_Records shown_
______________________________
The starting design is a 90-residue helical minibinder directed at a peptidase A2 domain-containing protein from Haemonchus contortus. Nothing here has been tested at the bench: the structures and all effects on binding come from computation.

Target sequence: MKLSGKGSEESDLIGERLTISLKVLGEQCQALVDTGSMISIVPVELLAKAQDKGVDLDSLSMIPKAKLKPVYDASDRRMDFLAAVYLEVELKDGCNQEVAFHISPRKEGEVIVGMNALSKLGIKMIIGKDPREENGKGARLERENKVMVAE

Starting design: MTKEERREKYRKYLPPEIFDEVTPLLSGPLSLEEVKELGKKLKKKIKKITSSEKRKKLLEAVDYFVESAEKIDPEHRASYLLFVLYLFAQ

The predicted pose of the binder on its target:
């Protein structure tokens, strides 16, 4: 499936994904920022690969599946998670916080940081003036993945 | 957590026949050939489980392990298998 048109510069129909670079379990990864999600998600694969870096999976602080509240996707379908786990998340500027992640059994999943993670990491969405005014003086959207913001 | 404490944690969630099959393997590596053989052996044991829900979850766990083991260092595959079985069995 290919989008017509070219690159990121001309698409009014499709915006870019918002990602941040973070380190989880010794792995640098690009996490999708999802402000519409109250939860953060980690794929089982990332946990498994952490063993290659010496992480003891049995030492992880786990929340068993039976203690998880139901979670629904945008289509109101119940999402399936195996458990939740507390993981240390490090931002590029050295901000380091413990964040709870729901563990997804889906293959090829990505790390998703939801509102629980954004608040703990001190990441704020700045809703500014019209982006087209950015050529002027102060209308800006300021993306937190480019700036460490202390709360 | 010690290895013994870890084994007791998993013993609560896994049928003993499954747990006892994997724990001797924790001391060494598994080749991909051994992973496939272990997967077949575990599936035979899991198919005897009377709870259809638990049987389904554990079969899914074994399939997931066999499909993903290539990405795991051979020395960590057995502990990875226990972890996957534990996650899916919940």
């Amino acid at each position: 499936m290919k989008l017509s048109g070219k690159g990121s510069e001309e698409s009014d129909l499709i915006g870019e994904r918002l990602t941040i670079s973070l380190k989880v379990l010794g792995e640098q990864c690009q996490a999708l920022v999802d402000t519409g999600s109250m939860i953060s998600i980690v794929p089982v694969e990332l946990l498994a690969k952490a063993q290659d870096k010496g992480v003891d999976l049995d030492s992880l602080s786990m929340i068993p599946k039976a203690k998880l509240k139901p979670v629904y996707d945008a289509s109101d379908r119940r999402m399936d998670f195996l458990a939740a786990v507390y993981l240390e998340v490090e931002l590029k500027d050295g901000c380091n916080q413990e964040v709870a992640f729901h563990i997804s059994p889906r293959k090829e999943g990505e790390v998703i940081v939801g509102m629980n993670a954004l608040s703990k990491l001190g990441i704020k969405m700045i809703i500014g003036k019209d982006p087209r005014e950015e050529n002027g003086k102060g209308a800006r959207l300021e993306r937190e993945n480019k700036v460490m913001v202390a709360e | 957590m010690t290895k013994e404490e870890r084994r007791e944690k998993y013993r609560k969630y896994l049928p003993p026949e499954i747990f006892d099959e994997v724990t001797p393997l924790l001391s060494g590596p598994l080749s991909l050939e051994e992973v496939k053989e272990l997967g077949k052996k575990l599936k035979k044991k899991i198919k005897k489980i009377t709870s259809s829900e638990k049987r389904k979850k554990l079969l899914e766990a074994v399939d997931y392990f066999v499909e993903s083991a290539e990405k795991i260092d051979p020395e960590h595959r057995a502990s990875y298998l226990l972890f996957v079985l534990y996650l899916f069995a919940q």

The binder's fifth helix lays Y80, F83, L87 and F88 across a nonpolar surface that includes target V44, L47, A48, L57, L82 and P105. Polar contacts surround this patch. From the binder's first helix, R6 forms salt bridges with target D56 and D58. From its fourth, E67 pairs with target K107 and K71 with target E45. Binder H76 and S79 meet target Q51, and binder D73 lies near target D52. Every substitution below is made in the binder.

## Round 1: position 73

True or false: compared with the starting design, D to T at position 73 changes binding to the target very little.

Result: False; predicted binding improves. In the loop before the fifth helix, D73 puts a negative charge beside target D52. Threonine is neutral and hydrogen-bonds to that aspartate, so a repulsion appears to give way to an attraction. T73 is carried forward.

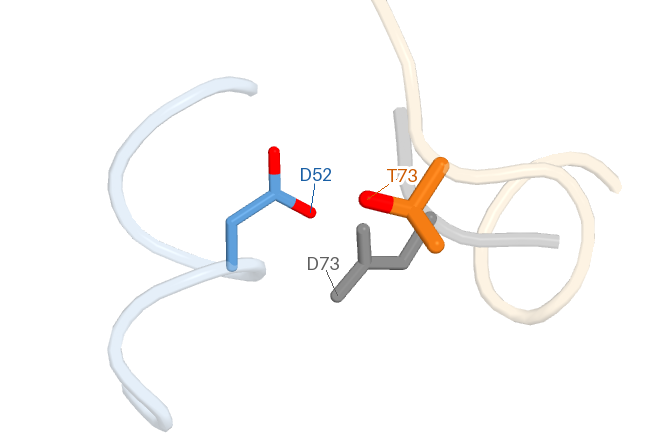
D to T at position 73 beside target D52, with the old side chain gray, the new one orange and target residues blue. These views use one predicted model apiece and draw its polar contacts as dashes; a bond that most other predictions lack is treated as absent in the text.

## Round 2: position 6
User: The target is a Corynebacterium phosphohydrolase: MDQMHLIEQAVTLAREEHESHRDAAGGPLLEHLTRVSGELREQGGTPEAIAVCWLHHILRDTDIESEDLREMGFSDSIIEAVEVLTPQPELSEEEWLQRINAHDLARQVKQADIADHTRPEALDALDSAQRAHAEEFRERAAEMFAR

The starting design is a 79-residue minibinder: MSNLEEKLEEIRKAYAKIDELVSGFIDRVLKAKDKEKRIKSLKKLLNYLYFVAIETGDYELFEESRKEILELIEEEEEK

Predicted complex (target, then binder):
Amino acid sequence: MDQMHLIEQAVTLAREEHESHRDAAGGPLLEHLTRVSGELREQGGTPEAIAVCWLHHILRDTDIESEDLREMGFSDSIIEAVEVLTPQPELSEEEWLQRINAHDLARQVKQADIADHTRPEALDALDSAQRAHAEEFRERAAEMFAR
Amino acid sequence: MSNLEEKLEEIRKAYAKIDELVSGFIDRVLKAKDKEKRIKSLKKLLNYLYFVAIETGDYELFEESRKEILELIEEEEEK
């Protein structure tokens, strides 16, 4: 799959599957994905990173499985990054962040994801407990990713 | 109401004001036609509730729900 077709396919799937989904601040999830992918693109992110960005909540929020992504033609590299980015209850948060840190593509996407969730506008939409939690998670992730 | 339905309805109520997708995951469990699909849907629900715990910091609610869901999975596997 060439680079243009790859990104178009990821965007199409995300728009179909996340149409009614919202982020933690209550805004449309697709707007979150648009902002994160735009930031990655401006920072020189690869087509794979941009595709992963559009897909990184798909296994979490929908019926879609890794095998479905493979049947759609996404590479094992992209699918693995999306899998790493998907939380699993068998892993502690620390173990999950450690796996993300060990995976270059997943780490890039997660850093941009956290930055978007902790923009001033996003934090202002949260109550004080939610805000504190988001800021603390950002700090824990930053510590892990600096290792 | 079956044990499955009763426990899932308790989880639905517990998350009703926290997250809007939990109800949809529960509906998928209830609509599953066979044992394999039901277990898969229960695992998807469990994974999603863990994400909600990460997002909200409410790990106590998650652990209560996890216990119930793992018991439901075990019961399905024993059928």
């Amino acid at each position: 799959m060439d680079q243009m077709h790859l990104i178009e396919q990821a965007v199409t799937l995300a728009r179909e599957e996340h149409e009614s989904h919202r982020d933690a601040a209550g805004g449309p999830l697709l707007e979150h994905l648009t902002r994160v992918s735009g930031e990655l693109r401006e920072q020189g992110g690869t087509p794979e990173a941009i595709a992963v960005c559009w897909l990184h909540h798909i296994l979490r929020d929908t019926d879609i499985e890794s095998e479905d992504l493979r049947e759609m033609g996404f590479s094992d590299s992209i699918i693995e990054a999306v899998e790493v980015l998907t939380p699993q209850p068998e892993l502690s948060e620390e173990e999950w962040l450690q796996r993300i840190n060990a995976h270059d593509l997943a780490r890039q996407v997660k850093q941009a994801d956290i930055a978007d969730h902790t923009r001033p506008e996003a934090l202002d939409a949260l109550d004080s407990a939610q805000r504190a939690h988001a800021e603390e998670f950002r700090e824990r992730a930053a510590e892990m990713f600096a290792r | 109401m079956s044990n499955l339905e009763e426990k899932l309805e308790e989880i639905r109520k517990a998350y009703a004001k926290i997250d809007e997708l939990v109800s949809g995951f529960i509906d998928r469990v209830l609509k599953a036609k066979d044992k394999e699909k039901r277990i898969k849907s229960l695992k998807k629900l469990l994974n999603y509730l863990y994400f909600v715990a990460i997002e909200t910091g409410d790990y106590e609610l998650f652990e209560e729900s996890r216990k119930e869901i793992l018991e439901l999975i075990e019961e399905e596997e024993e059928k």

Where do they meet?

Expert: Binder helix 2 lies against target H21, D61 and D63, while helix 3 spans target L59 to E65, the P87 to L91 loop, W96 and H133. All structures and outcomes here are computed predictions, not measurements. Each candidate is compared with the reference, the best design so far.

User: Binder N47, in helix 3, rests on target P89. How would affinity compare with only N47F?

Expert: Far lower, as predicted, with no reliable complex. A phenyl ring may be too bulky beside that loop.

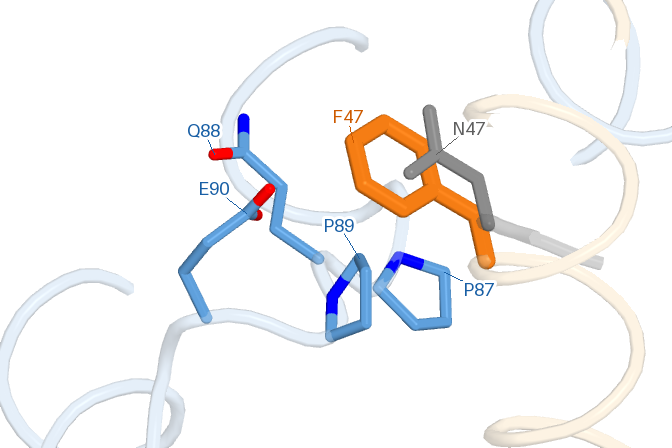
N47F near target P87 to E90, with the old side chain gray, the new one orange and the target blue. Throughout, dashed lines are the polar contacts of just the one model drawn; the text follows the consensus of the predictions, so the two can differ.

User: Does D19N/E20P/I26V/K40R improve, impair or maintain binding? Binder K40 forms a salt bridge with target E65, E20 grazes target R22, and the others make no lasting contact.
______________________________
_The task_
Please show every line of the records that holds the word "Expert".

_Answer box_
Expert: Binder helix 2 lies against target H21, D61 and D63, while helix 3 spans target L59 to E65, the P87 to L91 loop, W96 and H133. All structures and outcomes here are computed predictions, not measurements. Each candidate is compared with the reference, the best design so far.
Expert: Far lower, as predicted, with no reliable complex. A phenyl ring may be too bulky beside that loop.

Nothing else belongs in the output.